## Problem to solve
Wherever "light" occurs in the entries, copy the line that holds it.

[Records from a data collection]
%%

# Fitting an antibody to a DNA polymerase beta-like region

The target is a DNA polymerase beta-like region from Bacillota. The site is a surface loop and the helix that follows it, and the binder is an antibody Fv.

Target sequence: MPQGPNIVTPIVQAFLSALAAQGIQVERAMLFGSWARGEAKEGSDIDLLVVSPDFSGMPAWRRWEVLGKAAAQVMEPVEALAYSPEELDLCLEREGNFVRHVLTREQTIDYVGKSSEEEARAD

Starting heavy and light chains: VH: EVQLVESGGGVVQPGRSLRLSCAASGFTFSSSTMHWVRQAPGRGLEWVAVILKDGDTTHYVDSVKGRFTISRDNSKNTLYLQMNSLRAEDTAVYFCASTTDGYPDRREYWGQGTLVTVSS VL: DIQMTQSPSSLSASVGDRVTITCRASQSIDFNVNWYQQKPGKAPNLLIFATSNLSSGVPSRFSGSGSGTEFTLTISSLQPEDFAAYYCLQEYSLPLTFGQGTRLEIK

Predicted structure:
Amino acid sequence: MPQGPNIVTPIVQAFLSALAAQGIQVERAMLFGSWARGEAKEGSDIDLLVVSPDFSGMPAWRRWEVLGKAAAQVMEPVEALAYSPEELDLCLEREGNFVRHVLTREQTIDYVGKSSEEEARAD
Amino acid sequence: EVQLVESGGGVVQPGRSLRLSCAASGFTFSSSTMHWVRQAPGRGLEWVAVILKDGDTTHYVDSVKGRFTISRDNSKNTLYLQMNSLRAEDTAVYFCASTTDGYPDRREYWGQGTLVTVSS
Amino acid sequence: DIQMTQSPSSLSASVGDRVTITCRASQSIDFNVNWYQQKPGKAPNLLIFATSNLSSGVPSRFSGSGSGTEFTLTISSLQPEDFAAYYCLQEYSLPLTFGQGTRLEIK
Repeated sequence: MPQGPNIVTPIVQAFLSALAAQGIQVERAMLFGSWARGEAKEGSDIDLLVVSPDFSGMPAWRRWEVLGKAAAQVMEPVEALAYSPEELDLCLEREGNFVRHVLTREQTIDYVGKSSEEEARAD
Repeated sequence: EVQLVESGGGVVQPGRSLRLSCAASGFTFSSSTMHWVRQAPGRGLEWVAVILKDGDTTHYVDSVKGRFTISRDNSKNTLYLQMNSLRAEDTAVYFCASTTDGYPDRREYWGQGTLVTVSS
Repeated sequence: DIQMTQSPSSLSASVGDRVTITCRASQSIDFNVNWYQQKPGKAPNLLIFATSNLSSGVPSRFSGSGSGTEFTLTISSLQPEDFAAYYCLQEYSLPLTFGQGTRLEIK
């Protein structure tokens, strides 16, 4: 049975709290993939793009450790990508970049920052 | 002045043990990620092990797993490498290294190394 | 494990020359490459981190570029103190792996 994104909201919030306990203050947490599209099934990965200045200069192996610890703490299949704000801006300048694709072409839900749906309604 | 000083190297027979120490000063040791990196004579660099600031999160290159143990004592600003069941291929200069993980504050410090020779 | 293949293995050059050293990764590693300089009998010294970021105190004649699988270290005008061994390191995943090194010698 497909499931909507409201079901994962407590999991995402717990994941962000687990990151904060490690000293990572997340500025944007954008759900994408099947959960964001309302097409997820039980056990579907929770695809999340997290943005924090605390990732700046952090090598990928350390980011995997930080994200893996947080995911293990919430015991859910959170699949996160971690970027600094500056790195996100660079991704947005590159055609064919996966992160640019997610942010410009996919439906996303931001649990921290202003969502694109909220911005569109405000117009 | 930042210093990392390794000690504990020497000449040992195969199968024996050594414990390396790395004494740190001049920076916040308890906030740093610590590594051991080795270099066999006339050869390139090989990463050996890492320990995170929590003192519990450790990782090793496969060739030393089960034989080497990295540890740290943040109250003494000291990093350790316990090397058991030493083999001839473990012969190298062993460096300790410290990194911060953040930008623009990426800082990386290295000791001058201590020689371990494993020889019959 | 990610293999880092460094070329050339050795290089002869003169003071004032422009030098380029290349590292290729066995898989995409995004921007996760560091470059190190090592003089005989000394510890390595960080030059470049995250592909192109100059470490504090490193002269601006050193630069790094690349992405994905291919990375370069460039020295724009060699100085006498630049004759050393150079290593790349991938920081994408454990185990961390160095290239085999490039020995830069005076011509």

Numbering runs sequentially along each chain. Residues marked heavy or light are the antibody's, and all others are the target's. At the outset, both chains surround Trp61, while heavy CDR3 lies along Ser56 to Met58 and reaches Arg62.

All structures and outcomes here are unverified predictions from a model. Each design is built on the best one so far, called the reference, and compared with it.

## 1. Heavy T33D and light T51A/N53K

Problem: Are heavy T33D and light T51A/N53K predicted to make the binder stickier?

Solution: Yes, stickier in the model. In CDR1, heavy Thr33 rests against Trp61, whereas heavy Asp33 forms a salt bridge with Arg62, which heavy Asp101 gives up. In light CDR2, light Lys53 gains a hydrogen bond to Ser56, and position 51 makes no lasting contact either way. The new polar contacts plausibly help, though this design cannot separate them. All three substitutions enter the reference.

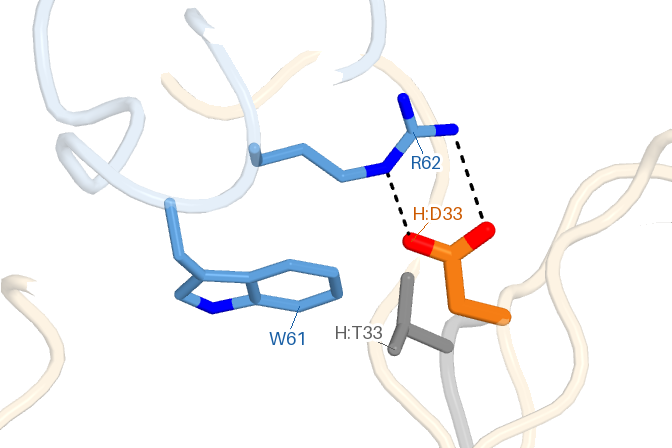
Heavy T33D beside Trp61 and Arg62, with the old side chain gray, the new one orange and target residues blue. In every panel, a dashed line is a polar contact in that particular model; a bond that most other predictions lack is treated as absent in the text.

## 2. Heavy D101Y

%%

## Finished task
Starting heavy and light chains: VH: EVQLVESGGGVVQPGRSLRLSCAASGFTFSSSTMHWVRQAPGRGLEWVAVILKDGDTTHYVDSVKGRFTISRDNSKNTLYLQMNSLRAEDTAVYFCASTTDGYPDRREYWGQGTLVTVSS VL: DIQMTQSPSSLSASVGDRVTITCRASQSIDFNVNWYQQKPGKAPNLLIFATSNLSSGVPSRFSGSGSGTEFTLTISSLQPEDFAAYYCLQEYSLPLTFGQGTRLEIK
Numbering runs sequentially along each chain. Residues marked heavy or light are the antibody's, and all others are the target's. At the outset, both chains surround Trp61, while heavy CDR3 lies along Ser56 to Met58 and reaches Arg62.
## 1. Heavy T33D and light T51A/N53K
Problem: Are heavy T33D and light T51A/N53K predicted to make the binder stickier?
Solution: Yes, stickier in the model. In CDR1, heavy Thr33 rests against Trp61, whereas heavy Asp33 forms a salt bridge with Arg62, which heavy Asp101 gives up. In light CDR2, light Lys53 gains a hydrogen bond to Ser56, and position 51 makes no lasting contact either way. The new polar contacts plausibly help, though this design cannot separate them. All three substitutions enter the reference.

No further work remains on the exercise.